13. The apparatus according to claim 11, wherein the processing unit is configured to: when a maximum value max|Δωi| of an absolute value of a wheel speed difference between different wheels is greater than a preset wheel speed difference threshold ΔωTH, and/or a minimum value min|ωi| of absolute values of wheel speeds of different wheels is less than a preset wheel speed threshold ωTH, obtain a first preset measurement covariance matrix as the first measurement covariance R(k); orwhen the maximum value max|Δωi| of the absolute value of the wheel speed difference between the different wheels is less than or equal to the preset wheel speed difference threshold ΔωTH, and the minimum value min|ωi| of the absolute values of the wheel speeds of the different wheels is greater than or equal to the preset wheel speed threshold ωTH, determine the first measurement covariance R(k) based on the road adhesion coefficient μ.

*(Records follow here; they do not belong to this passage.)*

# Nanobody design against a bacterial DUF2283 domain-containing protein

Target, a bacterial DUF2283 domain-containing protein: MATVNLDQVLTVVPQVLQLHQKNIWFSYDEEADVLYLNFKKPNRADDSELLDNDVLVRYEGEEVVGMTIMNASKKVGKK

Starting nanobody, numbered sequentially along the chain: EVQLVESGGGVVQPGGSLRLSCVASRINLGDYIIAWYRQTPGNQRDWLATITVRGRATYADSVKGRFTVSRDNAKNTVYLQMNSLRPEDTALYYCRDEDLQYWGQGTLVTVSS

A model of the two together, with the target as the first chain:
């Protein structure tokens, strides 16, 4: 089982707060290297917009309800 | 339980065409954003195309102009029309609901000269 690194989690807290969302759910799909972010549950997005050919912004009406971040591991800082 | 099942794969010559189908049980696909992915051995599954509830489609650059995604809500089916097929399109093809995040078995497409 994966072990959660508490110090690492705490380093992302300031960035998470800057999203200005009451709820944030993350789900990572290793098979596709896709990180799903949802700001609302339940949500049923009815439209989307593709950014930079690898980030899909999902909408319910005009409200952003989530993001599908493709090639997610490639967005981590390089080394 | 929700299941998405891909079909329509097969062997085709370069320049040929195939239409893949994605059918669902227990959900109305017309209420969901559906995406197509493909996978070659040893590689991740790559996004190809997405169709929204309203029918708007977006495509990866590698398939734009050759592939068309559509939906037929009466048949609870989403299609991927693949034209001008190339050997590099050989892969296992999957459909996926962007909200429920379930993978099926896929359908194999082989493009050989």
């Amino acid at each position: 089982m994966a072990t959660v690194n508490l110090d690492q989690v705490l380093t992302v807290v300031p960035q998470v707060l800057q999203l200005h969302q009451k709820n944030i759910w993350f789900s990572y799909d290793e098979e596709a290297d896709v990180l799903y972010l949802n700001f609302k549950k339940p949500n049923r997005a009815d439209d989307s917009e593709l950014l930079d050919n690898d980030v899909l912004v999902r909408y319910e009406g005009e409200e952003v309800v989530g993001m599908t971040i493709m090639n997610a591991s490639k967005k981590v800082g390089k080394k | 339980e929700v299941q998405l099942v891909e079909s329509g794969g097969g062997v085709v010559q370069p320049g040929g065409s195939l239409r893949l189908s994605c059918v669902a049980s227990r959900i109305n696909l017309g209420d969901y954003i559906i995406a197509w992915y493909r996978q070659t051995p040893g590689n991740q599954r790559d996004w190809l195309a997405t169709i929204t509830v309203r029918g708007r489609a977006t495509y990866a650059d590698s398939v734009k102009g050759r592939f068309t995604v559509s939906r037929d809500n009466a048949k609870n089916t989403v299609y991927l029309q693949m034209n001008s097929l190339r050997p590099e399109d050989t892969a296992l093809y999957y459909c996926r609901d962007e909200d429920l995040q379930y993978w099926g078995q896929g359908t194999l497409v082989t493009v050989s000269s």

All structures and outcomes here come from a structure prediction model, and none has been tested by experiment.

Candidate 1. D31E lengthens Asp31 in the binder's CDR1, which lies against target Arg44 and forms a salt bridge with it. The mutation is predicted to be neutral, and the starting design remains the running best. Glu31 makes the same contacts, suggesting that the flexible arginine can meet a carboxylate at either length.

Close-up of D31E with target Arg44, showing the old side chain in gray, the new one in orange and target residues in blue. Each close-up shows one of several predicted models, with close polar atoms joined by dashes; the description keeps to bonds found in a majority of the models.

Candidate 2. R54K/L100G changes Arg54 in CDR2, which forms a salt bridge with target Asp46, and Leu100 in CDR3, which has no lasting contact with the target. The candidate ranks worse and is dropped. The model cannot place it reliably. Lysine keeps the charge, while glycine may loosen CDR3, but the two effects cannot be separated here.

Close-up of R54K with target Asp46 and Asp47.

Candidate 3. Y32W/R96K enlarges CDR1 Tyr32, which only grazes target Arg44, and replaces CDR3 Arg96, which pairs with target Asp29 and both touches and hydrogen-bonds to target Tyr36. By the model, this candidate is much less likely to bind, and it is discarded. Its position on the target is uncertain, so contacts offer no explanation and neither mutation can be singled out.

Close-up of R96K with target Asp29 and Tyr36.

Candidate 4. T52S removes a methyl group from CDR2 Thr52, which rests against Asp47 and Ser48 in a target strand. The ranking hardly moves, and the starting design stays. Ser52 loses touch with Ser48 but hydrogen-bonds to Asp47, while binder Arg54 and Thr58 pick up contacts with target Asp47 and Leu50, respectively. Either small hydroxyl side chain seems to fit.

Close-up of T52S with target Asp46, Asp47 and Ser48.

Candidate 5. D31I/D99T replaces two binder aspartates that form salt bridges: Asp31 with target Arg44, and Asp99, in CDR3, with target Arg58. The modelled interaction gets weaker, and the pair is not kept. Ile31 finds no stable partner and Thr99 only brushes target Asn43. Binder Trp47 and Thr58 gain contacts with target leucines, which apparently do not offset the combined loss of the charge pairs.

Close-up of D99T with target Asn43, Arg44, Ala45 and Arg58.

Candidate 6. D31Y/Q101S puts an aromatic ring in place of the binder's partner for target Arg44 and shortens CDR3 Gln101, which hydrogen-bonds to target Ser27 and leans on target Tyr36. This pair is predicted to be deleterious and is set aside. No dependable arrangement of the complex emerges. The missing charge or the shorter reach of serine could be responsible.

14. The apparatus according to claim 13, wherein the processing unit is configured to: when the road adhesion coefficient μ is greater than or equal to a second preset road adhesion coefficient threshold μ′TH, obtain a second preset measurement covariance matrix as the first measurement covariance R(k); orwhen the road adhesion coefficient μ is less than the second preset road adhesion coefficient threshold μ′TH, obtain a third preset measurement covariance matrix as the first measurement covariance R(k).

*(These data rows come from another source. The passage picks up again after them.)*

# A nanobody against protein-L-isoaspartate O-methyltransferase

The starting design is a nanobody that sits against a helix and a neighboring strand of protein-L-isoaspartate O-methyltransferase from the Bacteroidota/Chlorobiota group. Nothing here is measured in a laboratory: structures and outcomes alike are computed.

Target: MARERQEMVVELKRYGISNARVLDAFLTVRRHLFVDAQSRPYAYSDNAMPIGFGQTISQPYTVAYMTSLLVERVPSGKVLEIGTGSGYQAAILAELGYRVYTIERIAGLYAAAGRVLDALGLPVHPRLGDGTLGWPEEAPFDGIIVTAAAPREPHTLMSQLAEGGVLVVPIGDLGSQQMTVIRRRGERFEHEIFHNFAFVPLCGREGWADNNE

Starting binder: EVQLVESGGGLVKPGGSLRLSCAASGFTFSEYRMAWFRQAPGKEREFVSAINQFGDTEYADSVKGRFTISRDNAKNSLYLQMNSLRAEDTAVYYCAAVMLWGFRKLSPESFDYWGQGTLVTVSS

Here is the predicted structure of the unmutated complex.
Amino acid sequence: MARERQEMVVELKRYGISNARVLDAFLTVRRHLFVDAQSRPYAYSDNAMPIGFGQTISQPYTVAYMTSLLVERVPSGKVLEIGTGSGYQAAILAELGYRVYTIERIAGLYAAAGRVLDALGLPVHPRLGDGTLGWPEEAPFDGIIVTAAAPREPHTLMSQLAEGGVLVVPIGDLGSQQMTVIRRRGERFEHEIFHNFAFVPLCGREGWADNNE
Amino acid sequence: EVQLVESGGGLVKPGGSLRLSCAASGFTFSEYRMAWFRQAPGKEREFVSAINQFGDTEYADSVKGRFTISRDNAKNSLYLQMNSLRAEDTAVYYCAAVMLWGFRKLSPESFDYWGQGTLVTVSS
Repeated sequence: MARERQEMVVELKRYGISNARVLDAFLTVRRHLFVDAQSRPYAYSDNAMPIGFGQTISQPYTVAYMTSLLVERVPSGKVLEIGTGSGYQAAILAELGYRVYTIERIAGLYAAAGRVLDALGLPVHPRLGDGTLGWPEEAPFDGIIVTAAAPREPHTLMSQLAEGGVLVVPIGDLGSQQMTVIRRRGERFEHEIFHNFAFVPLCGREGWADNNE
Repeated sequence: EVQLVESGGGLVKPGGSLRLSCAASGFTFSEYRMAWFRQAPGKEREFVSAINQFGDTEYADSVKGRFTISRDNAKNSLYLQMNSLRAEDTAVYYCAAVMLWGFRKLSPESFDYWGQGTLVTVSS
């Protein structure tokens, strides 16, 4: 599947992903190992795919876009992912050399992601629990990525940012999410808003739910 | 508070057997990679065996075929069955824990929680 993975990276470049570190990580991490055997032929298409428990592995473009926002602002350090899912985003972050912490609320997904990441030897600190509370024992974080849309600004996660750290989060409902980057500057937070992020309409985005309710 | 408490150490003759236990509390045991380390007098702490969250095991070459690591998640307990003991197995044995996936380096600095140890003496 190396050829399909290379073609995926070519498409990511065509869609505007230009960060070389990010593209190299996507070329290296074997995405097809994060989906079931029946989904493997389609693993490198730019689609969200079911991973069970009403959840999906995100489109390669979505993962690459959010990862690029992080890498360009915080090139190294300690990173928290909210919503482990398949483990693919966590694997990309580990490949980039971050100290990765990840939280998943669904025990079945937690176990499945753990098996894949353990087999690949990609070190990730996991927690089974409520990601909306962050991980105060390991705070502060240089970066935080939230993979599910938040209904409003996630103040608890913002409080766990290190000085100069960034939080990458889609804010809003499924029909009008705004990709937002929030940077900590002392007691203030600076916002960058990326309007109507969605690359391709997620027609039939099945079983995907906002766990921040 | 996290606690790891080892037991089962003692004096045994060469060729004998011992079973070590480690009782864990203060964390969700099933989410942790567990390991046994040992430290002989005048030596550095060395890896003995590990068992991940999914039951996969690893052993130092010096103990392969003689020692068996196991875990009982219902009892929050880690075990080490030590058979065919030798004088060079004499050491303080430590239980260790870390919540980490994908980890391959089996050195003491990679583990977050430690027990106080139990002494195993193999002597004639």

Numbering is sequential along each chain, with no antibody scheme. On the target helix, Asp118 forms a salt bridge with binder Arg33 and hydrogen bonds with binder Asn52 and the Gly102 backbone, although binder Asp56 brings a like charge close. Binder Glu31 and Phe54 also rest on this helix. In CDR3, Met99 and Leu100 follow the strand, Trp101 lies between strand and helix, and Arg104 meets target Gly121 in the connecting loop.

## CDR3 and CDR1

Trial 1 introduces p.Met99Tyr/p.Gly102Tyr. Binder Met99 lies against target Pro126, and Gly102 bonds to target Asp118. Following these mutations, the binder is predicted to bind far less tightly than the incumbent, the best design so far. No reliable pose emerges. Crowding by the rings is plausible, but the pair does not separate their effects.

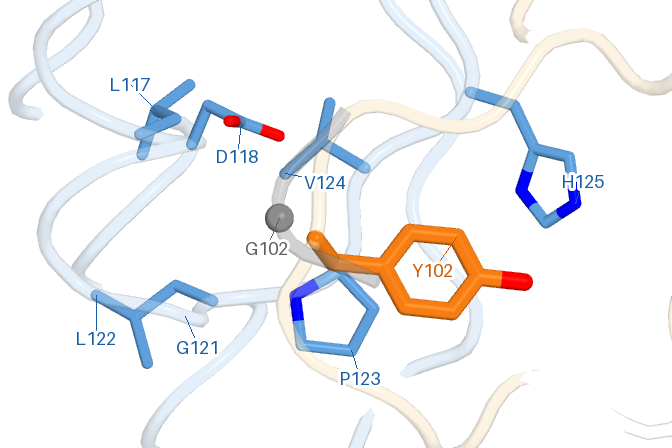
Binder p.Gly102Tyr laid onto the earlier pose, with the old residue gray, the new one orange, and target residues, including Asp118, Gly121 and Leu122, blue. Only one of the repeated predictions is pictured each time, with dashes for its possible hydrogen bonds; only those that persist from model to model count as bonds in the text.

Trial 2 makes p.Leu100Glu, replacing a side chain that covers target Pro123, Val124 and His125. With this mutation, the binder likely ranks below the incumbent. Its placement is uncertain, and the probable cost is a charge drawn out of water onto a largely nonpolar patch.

15. The apparatus according to claim 10, wherein the first measurement value yh of the vehicle sensor comprises a measurement value measured by a real vehicle sensor and a measurement value obtained based on a virtual vehicle sensor, and the measurement value of the virtual vehicle sensor is obtained by using a neural network.

16. The apparatus according to claim 10, wherein the first process status x comprises one or more of the following: a longitudinal speed vx, a horizontal speed vy, a yaw angular velocity r, the front left wheel speed ωFL, the front right wheel speed ωFR, the rear left wheel speed ωRL, the rear right wheel speed ωRR, or the road adhesion coefficient μ.

17. The apparatus according to claim 10, wherein the first measurement value yh comprises one or more of the following: a longitudinal acceleration ax, the horizontal acceleration ay, the yaw angular velocity r, the front left wheel speed ωFL, the front right wheel speed ωFR, the rear left wheel speed ωRL, a rear right wheel speed ωRR, or a centroid sideslip angle β.

18. The apparatus according to claim 10, wherein the vehicle status parameter comprises one or more of the following: the longitudinal speed vx, the horizontal speed vy, the yaw angular velocity r, the front left wheel speed ωFL, the front right wheel speed ωFR, the rear left wheel speed ωRL, the rear right wheel speed ωRR, the road adhesion coefficient μ, the longitudinal acceleration ax, the horizontal acceleration ay, or the centroid sideslip angle β.

19. A computer storage medium, wherein the computer storage medium stores a computer program, and when the computer program is run on a computer, the computer is enabled to perform the method according to claim 1.